Lancet Infect Dis. 2007;7:191-200.
Clinical Context
The estimated annual incidence of bacterial meningitis in developed countries is 0.6 to 4 cases per 100,000 adults. The routine use of vaccines against Haemophilus influenzae and S pneumoniae has decreased the incidence of meningitis secondary to these organisms, although S pneumoniae remains one of the most common bacteria responsible for meningitis, along with N meningitis.
The prompt evaluation and treatment of patients with suspected bacterial meningitis is paramount to successful care of these patients. The current review cites the best practices for the acute treatment of adults with suspected meningitis.
Study Highlights
- The classic triad of symptoms of bacterial meningitis includes fever, stiff neck, and alterations of mental status. However, only two thirds of adults may present with all of these symptoms. Fever appears to be the most common symptom of this triad among adults with meningitis, and the presence of any of these symptoms is highly sensitive for detecting bacterial meningitis. The absence of any of the triad of symptoms should prompt an evaluation for other etiologies of patient symptoms.
- Specific physical signs, such as Kernig’s sign, Brudzinski’s sign, and nuchal rigidity, carry a low sensitivity for detecting bacterial meningitis, but Kernig’s and Brudzinski’s signs are fairly specific. Rash is present in only a minority of cases of bacterial meningitis.
- Clinicians may be concerned regarding the possibility of cerebral herniation following lumbar puncture among patients with suspected meningitis, and this may prompt the use of CT imaging prior to lumbar puncture and delay medical treatment.
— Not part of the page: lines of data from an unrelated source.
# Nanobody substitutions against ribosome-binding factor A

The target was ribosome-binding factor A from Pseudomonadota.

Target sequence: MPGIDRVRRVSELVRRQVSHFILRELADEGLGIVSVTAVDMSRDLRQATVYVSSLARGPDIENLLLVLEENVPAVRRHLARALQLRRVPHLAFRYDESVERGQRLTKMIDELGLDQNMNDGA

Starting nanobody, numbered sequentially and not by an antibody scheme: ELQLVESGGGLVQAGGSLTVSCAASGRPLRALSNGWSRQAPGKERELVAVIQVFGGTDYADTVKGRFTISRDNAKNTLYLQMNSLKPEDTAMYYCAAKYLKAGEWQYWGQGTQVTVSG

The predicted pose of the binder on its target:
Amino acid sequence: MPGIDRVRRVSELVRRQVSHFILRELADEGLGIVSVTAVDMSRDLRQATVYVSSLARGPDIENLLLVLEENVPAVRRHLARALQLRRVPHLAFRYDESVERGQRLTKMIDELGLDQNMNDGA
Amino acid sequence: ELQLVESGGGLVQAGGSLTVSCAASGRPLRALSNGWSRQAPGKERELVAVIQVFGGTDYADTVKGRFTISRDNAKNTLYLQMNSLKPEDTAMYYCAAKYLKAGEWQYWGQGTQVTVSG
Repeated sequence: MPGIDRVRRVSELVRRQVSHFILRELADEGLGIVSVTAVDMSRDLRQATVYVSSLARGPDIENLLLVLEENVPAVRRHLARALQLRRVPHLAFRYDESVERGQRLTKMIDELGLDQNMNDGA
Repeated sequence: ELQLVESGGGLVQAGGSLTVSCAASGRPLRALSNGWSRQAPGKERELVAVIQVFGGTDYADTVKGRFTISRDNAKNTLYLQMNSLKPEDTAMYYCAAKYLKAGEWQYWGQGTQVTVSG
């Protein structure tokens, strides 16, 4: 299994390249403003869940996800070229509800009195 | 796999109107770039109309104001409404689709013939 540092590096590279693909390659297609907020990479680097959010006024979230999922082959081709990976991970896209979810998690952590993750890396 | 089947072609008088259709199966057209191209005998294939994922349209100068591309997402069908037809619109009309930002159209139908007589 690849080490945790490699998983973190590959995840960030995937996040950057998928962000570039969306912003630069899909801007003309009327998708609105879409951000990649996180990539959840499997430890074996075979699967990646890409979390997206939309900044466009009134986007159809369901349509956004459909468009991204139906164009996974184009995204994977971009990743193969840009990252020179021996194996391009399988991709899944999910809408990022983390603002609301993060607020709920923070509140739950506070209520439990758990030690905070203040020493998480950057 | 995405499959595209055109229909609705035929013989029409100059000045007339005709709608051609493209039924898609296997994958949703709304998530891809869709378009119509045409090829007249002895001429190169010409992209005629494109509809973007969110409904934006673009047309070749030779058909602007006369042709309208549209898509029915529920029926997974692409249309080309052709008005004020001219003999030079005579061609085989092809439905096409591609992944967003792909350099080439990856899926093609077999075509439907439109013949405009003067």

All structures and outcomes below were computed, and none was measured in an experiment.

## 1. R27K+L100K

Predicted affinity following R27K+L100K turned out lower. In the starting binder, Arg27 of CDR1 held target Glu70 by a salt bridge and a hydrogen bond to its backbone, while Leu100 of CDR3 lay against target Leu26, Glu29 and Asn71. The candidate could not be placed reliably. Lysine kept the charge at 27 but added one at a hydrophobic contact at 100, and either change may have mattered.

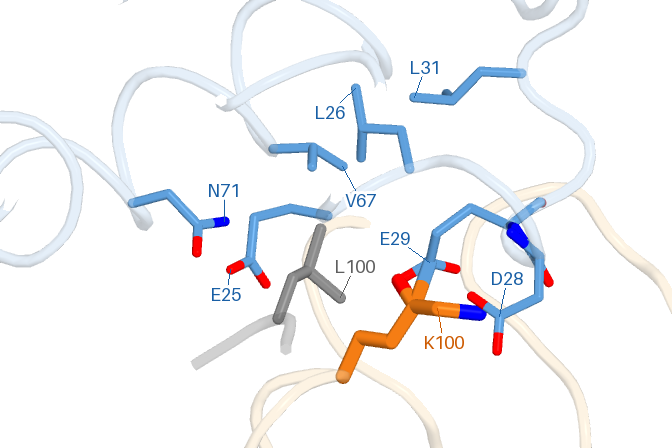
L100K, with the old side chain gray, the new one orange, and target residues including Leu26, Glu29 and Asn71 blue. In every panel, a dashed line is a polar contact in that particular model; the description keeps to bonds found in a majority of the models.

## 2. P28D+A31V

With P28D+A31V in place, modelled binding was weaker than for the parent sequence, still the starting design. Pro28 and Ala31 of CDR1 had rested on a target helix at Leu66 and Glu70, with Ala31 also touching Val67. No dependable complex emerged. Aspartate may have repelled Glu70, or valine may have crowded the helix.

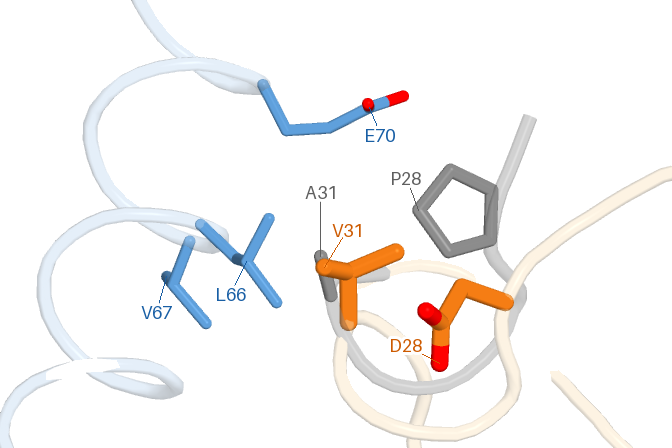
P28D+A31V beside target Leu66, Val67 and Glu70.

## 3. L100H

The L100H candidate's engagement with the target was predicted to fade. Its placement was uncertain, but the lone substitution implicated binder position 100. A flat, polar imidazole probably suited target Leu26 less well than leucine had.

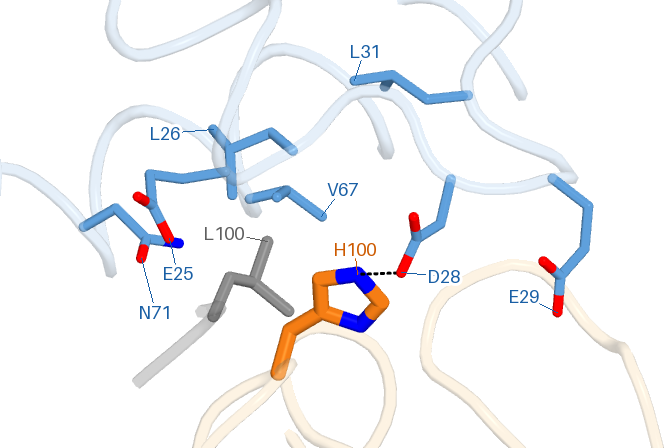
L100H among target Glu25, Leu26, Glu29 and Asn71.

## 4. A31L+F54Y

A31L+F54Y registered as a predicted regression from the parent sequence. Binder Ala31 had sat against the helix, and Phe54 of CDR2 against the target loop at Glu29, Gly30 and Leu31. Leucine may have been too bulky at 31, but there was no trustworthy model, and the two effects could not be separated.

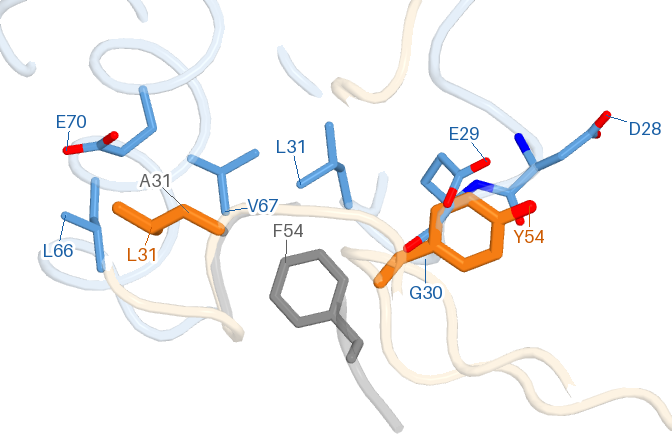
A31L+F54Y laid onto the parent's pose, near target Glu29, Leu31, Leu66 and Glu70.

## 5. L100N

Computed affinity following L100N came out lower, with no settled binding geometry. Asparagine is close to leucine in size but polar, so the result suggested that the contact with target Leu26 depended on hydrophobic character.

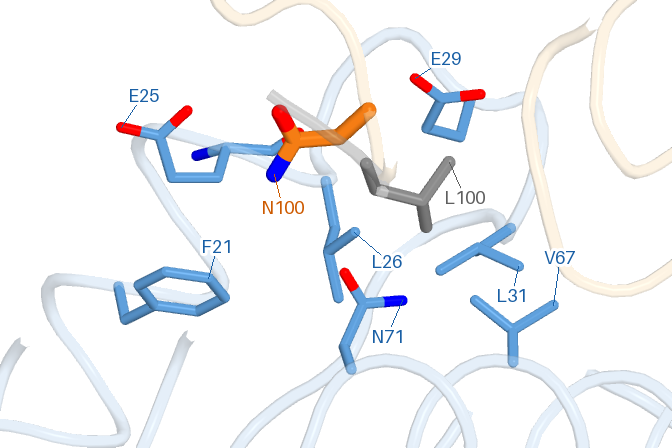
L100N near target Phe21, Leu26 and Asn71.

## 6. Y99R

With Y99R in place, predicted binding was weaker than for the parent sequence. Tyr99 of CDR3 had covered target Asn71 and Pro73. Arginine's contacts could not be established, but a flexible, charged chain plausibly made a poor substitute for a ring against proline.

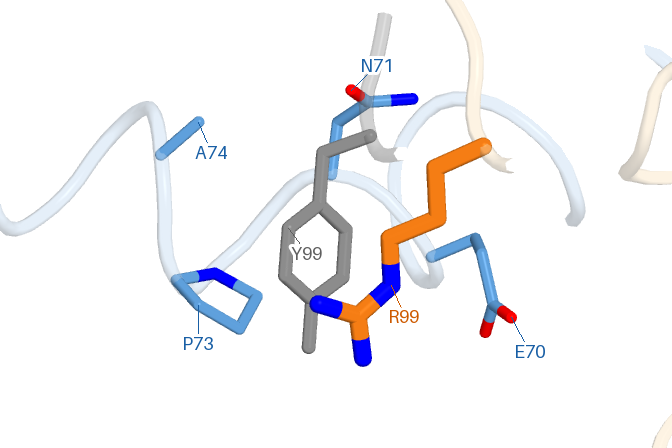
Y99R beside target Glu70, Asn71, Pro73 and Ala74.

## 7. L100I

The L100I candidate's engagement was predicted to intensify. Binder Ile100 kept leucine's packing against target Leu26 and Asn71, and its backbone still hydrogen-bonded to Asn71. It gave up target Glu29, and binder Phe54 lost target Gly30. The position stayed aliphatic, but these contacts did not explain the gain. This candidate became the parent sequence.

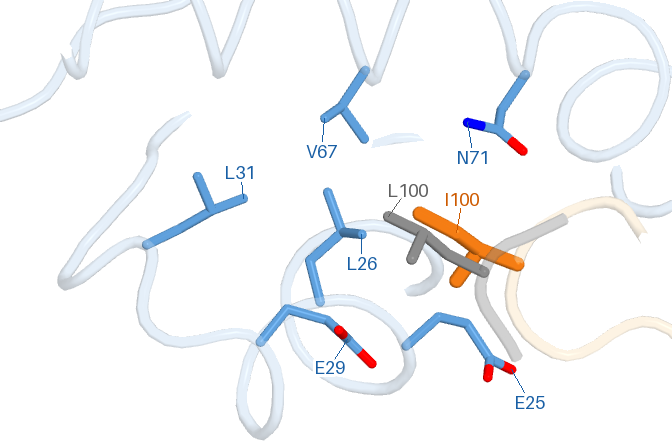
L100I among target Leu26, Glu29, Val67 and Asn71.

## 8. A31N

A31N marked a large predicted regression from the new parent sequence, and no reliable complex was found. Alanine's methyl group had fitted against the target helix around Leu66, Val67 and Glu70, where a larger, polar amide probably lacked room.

The current review suggests that the relationship between lumbar puncture and brain herniation is tenuous, but CT should be considered prior to lumbar puncture among a subset of patients with a possible cerebral space-occupying lesion or brain shift along with suspected meningitis. Such patients include those with new-onset seizures, moderate-to-severe impairment of consciousness, a history of immunocompromise, and evidence of space-occupying lesions such as papilloedema and focal neurologic signs.
- Classic cerebrospinal fluid findings among patients with bacterial meningitis include white blood cell count more than 1000 cells per microliter, more than 80% neutrophils on white blood cell differential, elevated protein levels, and reduced glucose levels. However, approximately 10% to 20% of adults with bacterial meningitis do not have typical laboratory findings.
- Prompt initiation of treatment of patients with suspected bacterial meningitis is essential. One study found worse outcomes among patients who received antibiotics at more than 3 hours after presentation. For adults younger than 50 years, empiric treatment should consist of 2 g of ceftriaxone or 2 g of cefotaxime plus 1 g of vancomycin plus 10 mg of dexamethasone intravenously. Ampicillin 2 g intravenously should be added for patients at age 50 years or older for possible infection with L monocytogenes.
- The authors recommend treatment with dexamethasone every 6 hours for 4 days for adults with bacterial meningitis. Dexamethasone should be initiated before or during the initial dose of antibiotics.
Pearls for Practice
- Classic cerebrospinal fluid findings among patients with bacterial meningitis include white blood cell count of more than 1000 cells per microliter, more than 80% neutrophils on white blood cell differential, elevated protein levels, and reduced glucose levels.
- For adults younger than 50 years, empiric treatment of suspected bacterial meningitis should consist of 2 g of ceftriaxone or 2 g of cefotaxime plus 1 g of vancomycin plus 10 mg of dexamethasone intravenously. Ampicillin 2 g intravenously should be added for patients at age 50 years or older for possible infection with L monocytogenes.